2.注文者と自営型テレワーカーが合意により契約を解除する場合、例えば請負契約においては、既に仕事に着手した部分により利益が生じている場合は自営型テレワーカーへその分の報酬を支払うことを決定する等、注文者と自営型テレワーカーで十分に協議した上で、報酬等を決定すること。
* 民法の一部を改正する法律(平成29年法律第44号)による改正後の民法の規定等も参考に、例えば請負契約の場合には既にした仕事の結果のうち可分な部分の給付によって注文者が利益を受けるときは、その利益の割合に応じて、準委任契約の場合には既にした履行の割合に応じて報酬を支払うことが望まれます。
準委任契約には、成果物のないものとして、システムの運用保守、投稿・ウェブサイト等のコンテンツの監視、日程管理等の秘書業務等が考えられます。
* 例えば注文者の事情により契約を解除する場合等においては、自営型テレワーカーが既に履行の準備をしていた、当該契約を履行するために他の契約を断った等の事情がある場合もあることから、注文者に利益が生じていない場合であっても、自営型テレワーカーの状況等を勘案した上で、報酬等を決定することが望まれます。
3.1.のような契約違反等がない場合に、注文者が任意で契約を解除する場合は、注文者は、契約解除により自営型テレワーカーに生じた損害の賠償が必要となること。
4.注文者の責めに帰すべき事由以外の事由(災害等)で契約が解除される場合に生じた負担は、注文者と自営型テレワーカーで十分協議することが望ましいこと。

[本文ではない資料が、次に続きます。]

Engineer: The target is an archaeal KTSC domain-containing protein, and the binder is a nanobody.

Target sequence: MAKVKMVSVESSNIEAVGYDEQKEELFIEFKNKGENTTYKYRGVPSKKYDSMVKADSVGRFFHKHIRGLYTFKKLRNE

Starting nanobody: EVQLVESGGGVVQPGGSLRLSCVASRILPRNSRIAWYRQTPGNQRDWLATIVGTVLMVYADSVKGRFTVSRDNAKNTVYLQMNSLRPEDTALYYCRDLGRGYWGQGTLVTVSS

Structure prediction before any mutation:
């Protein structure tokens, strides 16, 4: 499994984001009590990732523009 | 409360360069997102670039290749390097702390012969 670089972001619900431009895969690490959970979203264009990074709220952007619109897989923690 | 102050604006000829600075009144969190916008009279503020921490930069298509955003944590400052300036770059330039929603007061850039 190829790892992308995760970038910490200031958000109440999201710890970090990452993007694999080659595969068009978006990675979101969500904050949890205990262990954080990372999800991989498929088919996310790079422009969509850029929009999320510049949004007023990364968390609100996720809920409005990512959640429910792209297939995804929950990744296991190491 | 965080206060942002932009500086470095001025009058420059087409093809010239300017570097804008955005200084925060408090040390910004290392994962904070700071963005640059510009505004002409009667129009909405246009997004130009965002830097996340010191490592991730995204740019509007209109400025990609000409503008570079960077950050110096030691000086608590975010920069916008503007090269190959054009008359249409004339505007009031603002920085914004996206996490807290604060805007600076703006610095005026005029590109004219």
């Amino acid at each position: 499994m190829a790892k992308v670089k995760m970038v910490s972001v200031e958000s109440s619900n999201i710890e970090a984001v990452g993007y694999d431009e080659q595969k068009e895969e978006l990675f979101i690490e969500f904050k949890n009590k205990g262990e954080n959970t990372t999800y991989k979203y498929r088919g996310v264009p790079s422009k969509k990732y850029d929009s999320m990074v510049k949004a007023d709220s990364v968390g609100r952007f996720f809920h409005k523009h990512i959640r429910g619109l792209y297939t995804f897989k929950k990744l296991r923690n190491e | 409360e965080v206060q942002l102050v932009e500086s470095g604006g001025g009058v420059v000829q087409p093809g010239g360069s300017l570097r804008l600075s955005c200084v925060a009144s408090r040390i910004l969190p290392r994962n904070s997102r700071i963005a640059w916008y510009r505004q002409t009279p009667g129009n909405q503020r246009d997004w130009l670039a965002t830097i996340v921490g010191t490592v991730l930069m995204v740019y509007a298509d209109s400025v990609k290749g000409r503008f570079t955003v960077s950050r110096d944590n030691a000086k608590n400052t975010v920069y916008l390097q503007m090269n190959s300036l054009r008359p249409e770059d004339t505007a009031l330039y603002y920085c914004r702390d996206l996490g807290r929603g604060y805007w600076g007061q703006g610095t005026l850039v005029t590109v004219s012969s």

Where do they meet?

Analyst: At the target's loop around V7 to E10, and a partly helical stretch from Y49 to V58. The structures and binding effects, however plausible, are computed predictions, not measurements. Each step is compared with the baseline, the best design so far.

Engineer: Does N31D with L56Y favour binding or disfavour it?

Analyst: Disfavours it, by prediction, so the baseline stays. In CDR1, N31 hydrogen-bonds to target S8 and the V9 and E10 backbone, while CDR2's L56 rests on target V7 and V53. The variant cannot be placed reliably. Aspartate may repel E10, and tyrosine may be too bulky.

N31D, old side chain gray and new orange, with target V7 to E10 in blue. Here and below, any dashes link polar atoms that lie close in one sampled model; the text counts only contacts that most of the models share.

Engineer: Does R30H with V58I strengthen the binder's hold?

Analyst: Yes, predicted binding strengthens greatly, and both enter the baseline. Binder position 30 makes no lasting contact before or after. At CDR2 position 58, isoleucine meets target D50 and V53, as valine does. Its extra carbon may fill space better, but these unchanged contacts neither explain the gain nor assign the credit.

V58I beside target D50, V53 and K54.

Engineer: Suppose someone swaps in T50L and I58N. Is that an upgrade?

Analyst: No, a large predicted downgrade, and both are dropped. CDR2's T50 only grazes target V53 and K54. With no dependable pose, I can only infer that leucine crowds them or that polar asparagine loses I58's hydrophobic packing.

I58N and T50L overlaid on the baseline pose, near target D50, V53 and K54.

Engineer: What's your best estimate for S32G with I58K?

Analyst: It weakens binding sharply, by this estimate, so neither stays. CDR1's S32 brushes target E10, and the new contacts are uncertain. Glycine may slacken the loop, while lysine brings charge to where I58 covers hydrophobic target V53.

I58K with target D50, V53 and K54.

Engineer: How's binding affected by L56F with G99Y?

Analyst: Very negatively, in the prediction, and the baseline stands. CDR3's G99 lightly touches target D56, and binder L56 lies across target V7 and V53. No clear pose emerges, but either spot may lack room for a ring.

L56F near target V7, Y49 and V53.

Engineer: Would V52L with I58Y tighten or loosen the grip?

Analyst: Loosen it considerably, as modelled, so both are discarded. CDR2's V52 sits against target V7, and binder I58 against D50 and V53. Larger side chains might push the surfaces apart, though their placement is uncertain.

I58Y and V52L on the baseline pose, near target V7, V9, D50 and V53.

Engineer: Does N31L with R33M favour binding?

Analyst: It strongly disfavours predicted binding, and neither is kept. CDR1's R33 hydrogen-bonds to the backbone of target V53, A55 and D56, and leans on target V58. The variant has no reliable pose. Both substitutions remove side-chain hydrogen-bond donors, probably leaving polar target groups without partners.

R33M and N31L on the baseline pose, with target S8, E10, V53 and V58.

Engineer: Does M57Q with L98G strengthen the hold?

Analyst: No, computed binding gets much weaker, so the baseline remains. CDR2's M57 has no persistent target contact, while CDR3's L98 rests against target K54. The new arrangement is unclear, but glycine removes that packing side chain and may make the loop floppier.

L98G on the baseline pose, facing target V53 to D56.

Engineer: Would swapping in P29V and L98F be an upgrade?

* 注文者と自営型テレワーカーで協議をする際には、注文者は契約解除によって自営型テレワーカーに生じる損害が過大にならないように留意することが望まれます。
同じ自営型テレワーカーに、例えば6月を超えて毎月1回以上自営型テレワークの仕事を注文している等継続的な取引関係にある注文者は、自営型テレワーカーへの注文を打ち切ろうとするときは、速やかに、その旨及びその理由を予告すること。
注文者等が法第2条第6項の「特定業務委託事業者」に該当し、自営型テレワーカーに6か月以上の業務委託(当該業務委託に係る契約の更新により6か月以上継続して行うこととなるものを含む。以下同じ。)を行う場合であって、契約の解除(契約期間の満了後に更新しない場合を含む。以下同じ。)をしようとする場合には、当該注文者等は、災害その他やむを得ない事由により予告することが困難な場合等を除き、自営型テレワーカーに対し、書面の交付、ファクシミリ又は電子メール等(以下「書面等」という。)により、少なくとも 30 日前までに、その予告を行う義務があること(法第 16 条第1項)。また、予告がされた日から契約が満了する日までの間において、契約の解除の理由の開示を当該注文者等に請求した場合には、第三者の利益を害するおそれがある場合等を除き、当該注文者等は、自営型テレワーカーに対し、書面等により、遅滞なく開示する義務があること。
* 打ち切る理由の内容としては、例えば、注文者が「業務量を縮小したため」等の注文者側に契約時には想定できなかったやむを得ない事由が生じた場合のほか、自営型テレワーカーが毎回のように「納期を守らないため」、「仕事の成果が求める水準を満たさないため」等の信頼関係を継続することが困難な理由が考えられます。